The concept paper is based on the recommendations of the Technical Working Group (TWG) formed by the SECP. The TWG was composed of officials of Pakistan Society of Actuaries, SECP representative and actuary from the private sector.

It has been recognized globally that the capital adequacy framework should consider risk factors of different insurers, and be conducive to enhancing the corporate governance, enterprise risk management (ERM) and public disclosure practices of insurers. The International Association of Insurance Supervisors (IAIS) – the global standard-setter for the insurance industry – has issued Insurance Core Principles (ICPs) in relation to RBC requirements in late 2011. All insurance supervisors, including the SECP, in order to ensure conformity with best international practices are obliged to comply with ICPs. Accordingly, the Commission plans to move from existing solvency regime towards an RBC regime, establishing a clear and consistent valuation standard (including explicit best estimates of technical provisions and risk margins) and risk-sensitive capital requirements covering all types of risks.
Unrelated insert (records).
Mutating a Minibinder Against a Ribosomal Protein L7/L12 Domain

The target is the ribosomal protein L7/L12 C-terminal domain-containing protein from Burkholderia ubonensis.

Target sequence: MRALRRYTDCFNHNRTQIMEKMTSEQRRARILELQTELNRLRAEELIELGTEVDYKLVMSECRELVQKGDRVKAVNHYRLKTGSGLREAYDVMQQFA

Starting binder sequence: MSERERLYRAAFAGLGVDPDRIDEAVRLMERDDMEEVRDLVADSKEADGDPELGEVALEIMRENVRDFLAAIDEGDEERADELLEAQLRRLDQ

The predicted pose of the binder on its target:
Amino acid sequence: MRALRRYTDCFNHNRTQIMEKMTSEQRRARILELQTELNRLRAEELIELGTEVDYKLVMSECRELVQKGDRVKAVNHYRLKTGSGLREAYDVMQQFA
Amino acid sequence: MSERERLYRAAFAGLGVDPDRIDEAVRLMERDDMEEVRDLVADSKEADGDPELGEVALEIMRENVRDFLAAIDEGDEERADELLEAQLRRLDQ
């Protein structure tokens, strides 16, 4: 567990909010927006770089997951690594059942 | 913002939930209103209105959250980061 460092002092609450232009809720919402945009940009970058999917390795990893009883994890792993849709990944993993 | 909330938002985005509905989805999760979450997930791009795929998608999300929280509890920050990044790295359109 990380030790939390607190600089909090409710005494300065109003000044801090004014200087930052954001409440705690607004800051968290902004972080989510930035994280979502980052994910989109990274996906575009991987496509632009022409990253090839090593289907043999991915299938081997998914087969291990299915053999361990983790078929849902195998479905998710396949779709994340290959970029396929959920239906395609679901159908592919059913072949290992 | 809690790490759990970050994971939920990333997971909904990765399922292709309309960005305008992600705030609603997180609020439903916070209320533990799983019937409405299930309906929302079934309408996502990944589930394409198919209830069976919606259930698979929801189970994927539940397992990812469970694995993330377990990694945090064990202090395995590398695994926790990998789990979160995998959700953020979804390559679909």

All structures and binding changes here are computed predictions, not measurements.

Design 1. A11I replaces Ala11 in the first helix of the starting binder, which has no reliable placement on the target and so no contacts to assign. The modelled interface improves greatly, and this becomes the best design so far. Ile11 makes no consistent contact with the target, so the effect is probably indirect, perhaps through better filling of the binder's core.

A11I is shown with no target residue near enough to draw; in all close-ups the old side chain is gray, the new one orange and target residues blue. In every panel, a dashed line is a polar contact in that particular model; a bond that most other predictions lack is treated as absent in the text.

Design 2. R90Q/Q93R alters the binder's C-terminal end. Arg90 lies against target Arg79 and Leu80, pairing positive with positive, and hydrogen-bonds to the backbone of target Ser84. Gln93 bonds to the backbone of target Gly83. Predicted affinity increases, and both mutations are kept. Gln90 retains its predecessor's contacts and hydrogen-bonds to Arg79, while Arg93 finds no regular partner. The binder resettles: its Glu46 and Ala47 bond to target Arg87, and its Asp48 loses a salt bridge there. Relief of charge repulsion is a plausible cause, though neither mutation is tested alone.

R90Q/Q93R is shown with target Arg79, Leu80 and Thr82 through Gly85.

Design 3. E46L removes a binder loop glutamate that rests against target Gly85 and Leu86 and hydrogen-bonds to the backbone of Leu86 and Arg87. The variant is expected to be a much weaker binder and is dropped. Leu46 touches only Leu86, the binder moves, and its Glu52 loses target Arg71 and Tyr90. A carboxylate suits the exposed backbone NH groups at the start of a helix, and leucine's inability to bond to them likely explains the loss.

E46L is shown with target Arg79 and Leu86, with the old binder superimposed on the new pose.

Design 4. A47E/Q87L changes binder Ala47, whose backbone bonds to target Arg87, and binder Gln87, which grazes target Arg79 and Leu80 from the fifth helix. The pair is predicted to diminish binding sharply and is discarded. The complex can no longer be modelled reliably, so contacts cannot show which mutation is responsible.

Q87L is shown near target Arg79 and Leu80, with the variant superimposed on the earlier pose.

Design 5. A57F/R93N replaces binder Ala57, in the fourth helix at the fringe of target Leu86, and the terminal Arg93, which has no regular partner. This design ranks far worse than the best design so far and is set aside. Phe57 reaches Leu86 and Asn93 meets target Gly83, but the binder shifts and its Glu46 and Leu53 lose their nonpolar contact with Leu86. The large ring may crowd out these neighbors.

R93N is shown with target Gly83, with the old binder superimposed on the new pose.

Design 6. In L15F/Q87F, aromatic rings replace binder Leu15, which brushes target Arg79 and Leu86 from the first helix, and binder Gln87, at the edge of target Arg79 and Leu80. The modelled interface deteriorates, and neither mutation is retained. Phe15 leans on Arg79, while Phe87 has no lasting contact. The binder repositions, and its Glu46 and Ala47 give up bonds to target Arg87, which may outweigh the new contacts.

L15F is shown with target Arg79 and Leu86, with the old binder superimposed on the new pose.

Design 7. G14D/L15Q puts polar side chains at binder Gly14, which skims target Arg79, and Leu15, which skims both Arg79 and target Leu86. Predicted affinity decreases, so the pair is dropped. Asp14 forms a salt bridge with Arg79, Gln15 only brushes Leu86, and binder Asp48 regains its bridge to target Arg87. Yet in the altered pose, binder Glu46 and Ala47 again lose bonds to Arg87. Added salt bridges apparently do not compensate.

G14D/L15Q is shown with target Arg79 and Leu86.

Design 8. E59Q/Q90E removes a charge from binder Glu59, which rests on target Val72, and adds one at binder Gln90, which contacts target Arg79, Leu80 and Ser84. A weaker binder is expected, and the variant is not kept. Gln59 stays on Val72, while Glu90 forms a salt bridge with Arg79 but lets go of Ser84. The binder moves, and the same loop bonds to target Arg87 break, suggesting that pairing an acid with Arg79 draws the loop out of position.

The choice and level of risk parameters is an issue of paramount importance for developing an RBC model. Therefore, data analysis and quantitative impact study is necessary to adjust the proposed level of capital charge and stress test in line with our local environment and industry dynamics. This is dependent on judgement as well as analysis of data. To determine the risk charges, it is also necessary to develop an understanding of the loss function for each risk i.e. to measure the impact on a typical balance sheet at the desired confidence level. We are of the view that in the second phase a detailed data gathering exercise will be needed to access the level of proposed capital charges and level of capital adequacy. Data analysis should be conducted for different types of insurers to ensure that the new regime is viable and practicable, and that it should not bring about instability to the insurance industry.

In order to have a broad-based consultation on the proposed regime and to ensure that the proposed RBC framework is viewed in the light of local industry feedback, SECP has invited all the stakeholders to provide their feedback and comments on the concept paper at RBC [email protected].